My first thought was, Can I take it home? But I told myself to let that idea go.

Then they let me go into recovery. This is a new thing I think. They let parents of small kids go in now. I didn’t like it in there. The vibe is strange. I see Smirker. She’s just coming out of the anesthesia. Have you seen someone come out of anesthesia? It’s scary. She had all sorts of tubes and monitors connected to her and she was freaking out, contorting herself, arching her back, eyes squeezed shut. And she was calling for me, “Mama! I want mama!” She wouldn’t keep the oxygen mask on. She kept pulling it off, but she needed it. So they put her in my arms in a chair next to the bed and had me try to hold it on. “I’m here. I’m here.” I whispered to her. She calmed and fell asleep again. I held the mask over her face. After a while I put her back in the bed and climbed in next to her. I stayed with her until they felt she was ready to go.

I looked over and a nurse walked in just starting her shift and our eyes connected. She looked confused for a second then saw Smirker and smiled. “Oh I was going to say, you look great for just having surgery!”

I took a look at Smirker’s bandage over her belly button. It was a heart. That made me feel better in the moment.



Back in her room I watcher her sleeping peacefully and thought how gorgeous she looked even after surgery. Seriously. The night went pretty well. She woke once to pee and didn’t quite make it and didn’t want to walk. But fell asleep after a crazy few minutes.

The next day she woke to my parents (who live in Chicago) at her bedside. That’s another thing. I called my mom and dad when I knew she had to go into surgery. Without missing a beat, they said, “We’re flying out first thing in the morning.” They really are the best.

“I want iPad,” Smirker said. “And purple nails.”

Anesthsia didn’t change my girl a bit. She spent most of the day watching movies and playing Candy Maker on my iPad. She and her Nama planned the week they would have (purple nails included) and my dad wheeled her around the peds floor in a wagon.

“Love Monster miss me,” Smirker said at one point.

“Yeah. We’ll see her soon,” I said.

She was a great patient. Except for when it came time to take her Tylenol. And it didn’t help that the nurse would only push the plunger down a TINY bit when Smirker finally let her give it to her. JUST DO IT ALL AT ONCE. I wanted to scream. But nope. So Smirker started getting cranky. At one point I tried to clean her face with a wash cloth and she was so pissed I did that she licked her hand and wiped it on her face over and over saying “No clean! No clean!” When I giggled she wiped her face even harder with her saliva soaked hand. Man she needed pain medication and sleep. Stat.

They let us go later that afternoon, even though Smirker refused to try and walk. And the long awaited Smirker/Love Monster reunion commenced! Within minutes LM accidentally smacked her sister in the stomach. Should have seen that coming.

By the next day Smirker realized that taking Tylenol would make her feel better and she started walking again. She was a little guarded with her tummy, but other than that. She was totally back to normal.

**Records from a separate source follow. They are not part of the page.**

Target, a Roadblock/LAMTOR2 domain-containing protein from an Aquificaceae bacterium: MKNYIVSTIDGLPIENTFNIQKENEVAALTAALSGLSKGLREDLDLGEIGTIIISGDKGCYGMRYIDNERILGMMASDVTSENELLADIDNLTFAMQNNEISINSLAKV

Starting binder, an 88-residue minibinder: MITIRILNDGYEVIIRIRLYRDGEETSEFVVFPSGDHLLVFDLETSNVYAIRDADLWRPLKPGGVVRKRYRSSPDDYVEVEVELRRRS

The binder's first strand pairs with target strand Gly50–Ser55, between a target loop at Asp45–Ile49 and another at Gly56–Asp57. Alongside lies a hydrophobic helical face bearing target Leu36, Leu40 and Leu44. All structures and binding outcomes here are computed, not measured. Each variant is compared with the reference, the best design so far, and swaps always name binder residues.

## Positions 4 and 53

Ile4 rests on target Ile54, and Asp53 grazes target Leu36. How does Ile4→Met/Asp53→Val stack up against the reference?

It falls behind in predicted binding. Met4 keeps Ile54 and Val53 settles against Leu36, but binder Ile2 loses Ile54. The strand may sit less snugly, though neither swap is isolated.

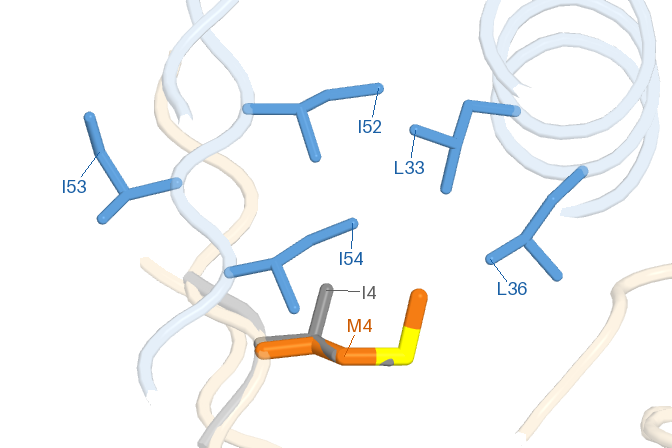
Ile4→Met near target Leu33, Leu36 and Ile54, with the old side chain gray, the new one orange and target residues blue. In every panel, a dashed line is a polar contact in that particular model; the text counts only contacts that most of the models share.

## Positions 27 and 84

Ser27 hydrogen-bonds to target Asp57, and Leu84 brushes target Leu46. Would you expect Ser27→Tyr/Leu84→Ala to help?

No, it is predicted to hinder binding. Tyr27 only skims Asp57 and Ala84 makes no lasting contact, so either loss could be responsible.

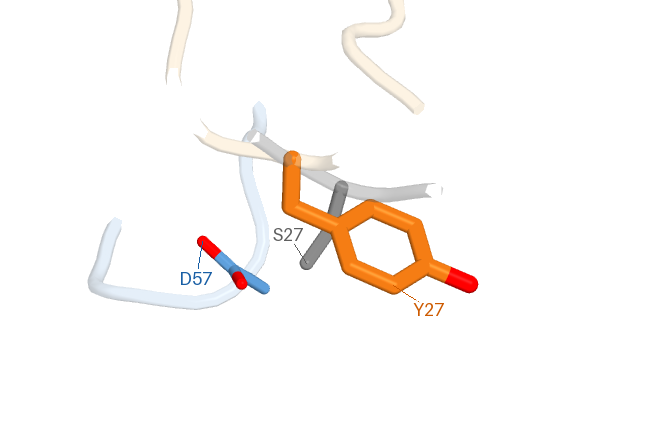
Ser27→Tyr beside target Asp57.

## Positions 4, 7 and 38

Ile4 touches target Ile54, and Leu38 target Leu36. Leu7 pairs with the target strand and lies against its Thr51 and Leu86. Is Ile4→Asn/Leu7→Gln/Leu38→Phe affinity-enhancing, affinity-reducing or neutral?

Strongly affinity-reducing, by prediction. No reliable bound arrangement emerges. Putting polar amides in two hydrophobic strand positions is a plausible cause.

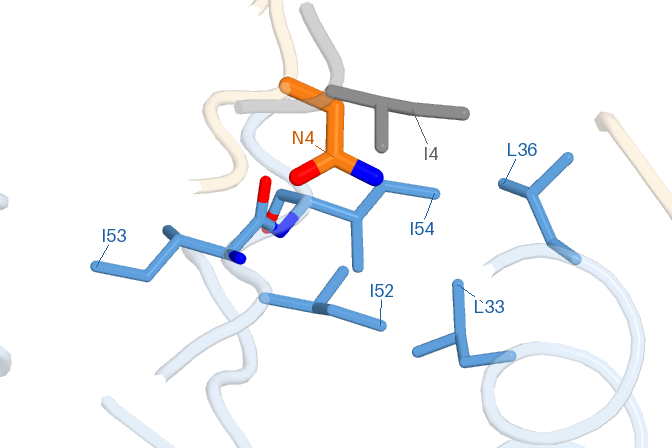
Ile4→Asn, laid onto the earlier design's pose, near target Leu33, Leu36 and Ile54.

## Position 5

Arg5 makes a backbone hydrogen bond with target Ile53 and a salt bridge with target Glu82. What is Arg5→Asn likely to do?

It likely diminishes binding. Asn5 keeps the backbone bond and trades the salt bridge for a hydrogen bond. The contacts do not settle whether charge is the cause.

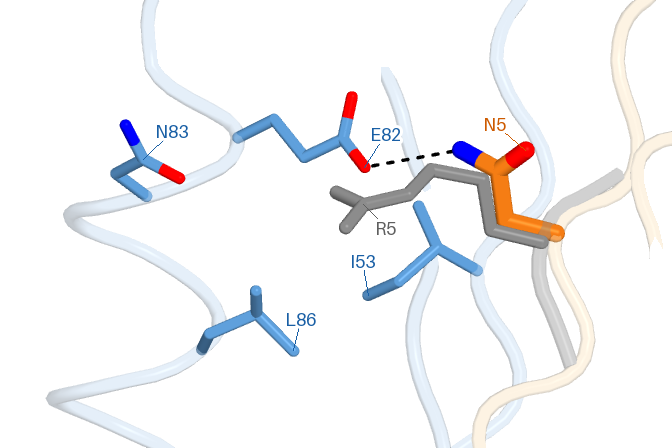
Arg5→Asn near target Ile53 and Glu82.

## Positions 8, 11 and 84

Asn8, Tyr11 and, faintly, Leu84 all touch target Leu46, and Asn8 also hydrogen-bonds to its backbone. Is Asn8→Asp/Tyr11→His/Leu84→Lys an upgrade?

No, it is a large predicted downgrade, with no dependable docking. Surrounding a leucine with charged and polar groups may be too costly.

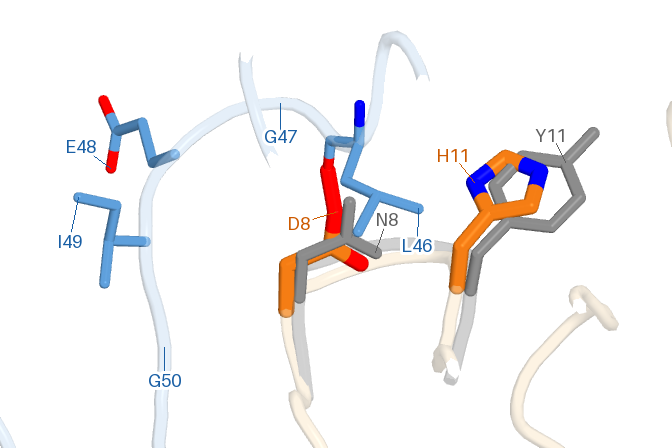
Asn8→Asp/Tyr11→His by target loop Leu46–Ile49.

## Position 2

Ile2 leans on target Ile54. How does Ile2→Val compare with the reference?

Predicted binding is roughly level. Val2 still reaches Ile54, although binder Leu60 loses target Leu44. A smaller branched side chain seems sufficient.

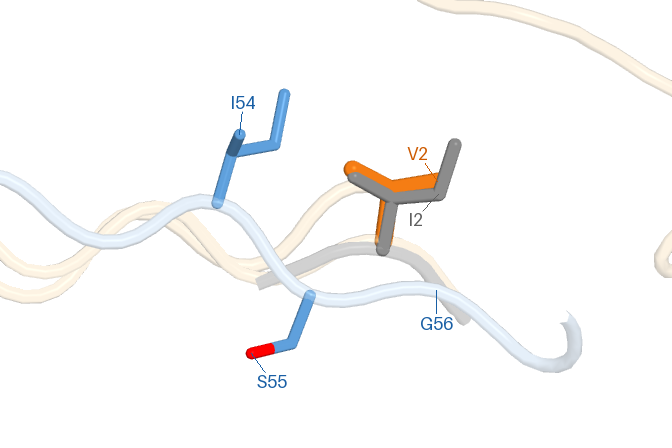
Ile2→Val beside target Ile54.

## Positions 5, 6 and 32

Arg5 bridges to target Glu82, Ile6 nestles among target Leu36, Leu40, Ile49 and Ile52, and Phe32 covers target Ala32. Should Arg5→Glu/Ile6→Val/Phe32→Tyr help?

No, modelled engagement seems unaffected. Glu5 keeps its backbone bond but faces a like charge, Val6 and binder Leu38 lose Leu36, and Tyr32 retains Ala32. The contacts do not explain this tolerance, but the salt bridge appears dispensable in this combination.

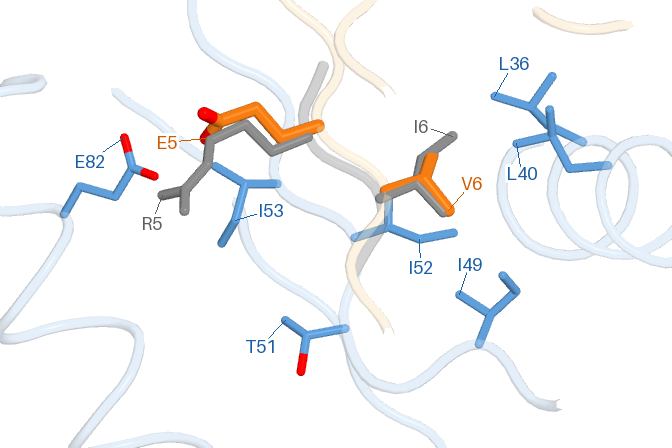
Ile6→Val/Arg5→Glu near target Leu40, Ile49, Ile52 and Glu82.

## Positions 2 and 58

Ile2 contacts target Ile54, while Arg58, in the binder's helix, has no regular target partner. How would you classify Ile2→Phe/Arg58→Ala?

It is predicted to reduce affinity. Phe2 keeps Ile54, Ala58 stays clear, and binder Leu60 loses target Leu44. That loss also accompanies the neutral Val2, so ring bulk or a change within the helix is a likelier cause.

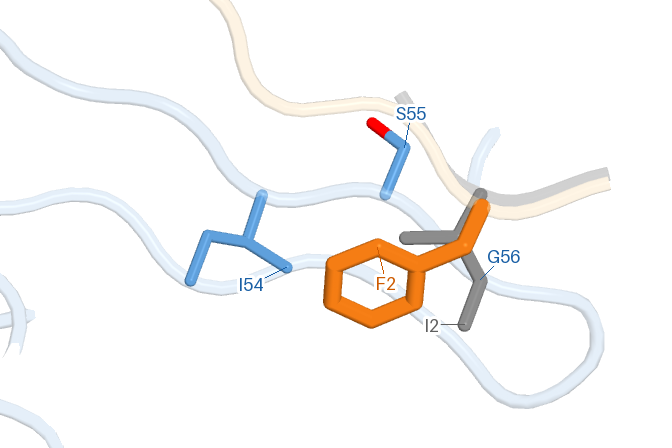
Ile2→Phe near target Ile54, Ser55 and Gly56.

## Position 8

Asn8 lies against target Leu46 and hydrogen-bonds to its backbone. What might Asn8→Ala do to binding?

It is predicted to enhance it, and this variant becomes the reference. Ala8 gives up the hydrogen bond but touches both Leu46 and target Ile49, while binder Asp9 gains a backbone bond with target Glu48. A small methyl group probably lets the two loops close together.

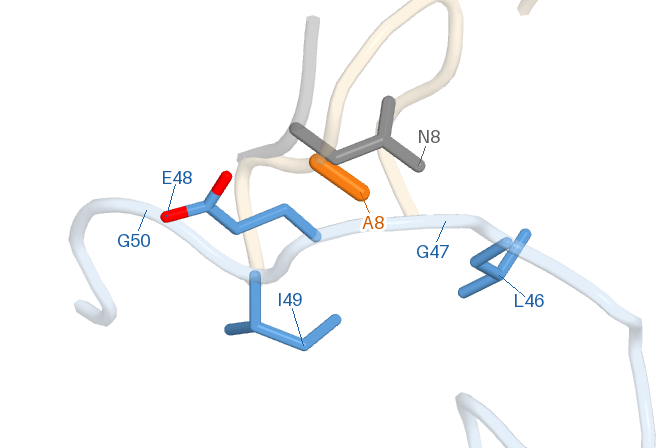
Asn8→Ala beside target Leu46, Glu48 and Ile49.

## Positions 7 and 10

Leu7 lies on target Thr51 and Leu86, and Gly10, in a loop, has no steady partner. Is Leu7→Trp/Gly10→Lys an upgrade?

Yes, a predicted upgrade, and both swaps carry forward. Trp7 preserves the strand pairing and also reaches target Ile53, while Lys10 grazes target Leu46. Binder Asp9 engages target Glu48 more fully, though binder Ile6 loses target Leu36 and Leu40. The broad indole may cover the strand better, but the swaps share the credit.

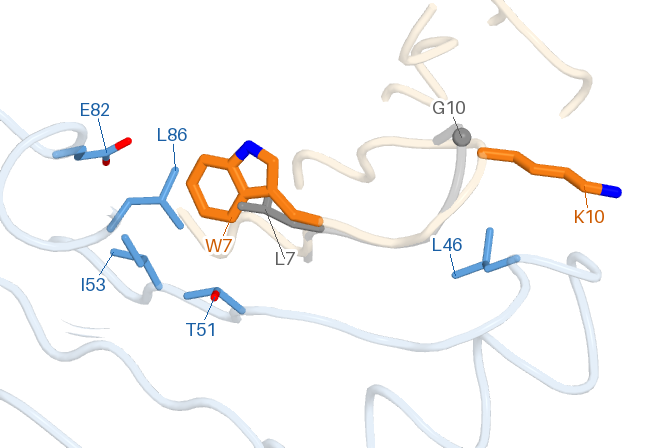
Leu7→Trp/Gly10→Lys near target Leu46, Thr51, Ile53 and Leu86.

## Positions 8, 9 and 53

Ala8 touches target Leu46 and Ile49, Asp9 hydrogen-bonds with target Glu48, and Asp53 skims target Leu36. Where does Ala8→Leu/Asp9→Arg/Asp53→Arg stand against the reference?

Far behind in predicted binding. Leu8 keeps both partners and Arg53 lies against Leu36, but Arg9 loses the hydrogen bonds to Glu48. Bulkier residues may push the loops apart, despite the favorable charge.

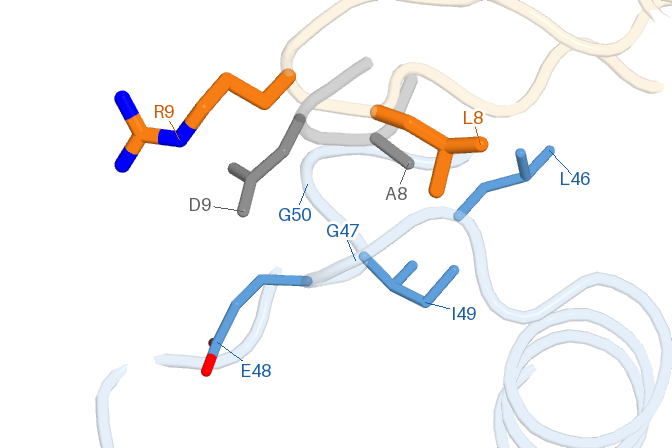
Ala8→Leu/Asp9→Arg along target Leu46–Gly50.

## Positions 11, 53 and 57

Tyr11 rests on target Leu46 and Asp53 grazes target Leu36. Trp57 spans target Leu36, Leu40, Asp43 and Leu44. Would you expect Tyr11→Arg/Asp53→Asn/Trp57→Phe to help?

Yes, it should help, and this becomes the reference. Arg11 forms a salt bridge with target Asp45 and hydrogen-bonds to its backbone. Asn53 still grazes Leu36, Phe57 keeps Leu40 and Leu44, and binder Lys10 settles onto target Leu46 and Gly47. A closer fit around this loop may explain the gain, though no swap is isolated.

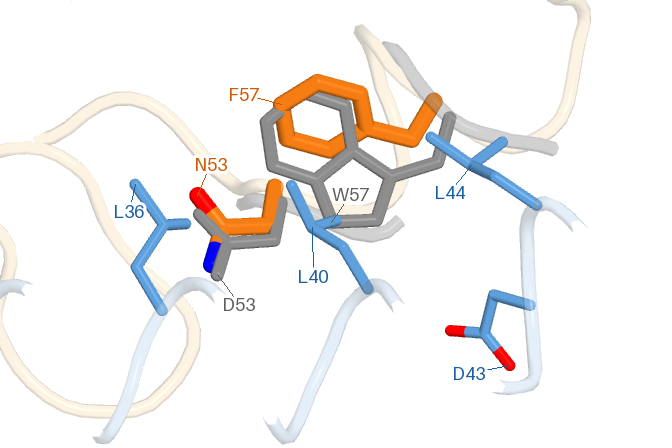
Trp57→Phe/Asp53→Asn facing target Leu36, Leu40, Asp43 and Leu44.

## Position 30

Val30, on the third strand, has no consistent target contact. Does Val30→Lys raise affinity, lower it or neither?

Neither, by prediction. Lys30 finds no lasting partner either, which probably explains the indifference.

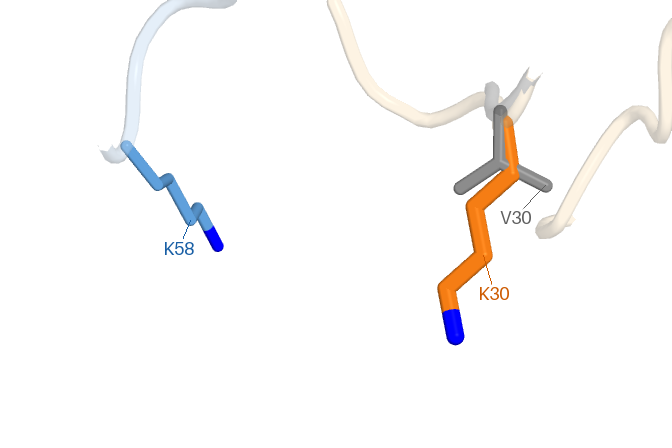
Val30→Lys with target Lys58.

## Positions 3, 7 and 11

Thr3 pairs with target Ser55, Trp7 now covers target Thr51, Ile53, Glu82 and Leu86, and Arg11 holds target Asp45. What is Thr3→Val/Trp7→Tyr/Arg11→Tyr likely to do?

Chalk that up to an obligatory parent experience. I was in my kitchen after putting Smirker to sleep the night we came home. I threw away a peanut butter cup wrapper and I started crying. My fiancé hugged me as he realized it just hit me.  I had been in strong mom mode for about 24 hours straight and that chocolate peanut butter perfection brought down my armor. You hear that saying “Your kids are your heart outside your body.” I mean I still put my hand in front of their mouths when they are sleeping to make sure they are breathing. There are times that that saying is painfully clear. What hurts you the most is when someone you love more then anything is hurting. And this was only her appendix.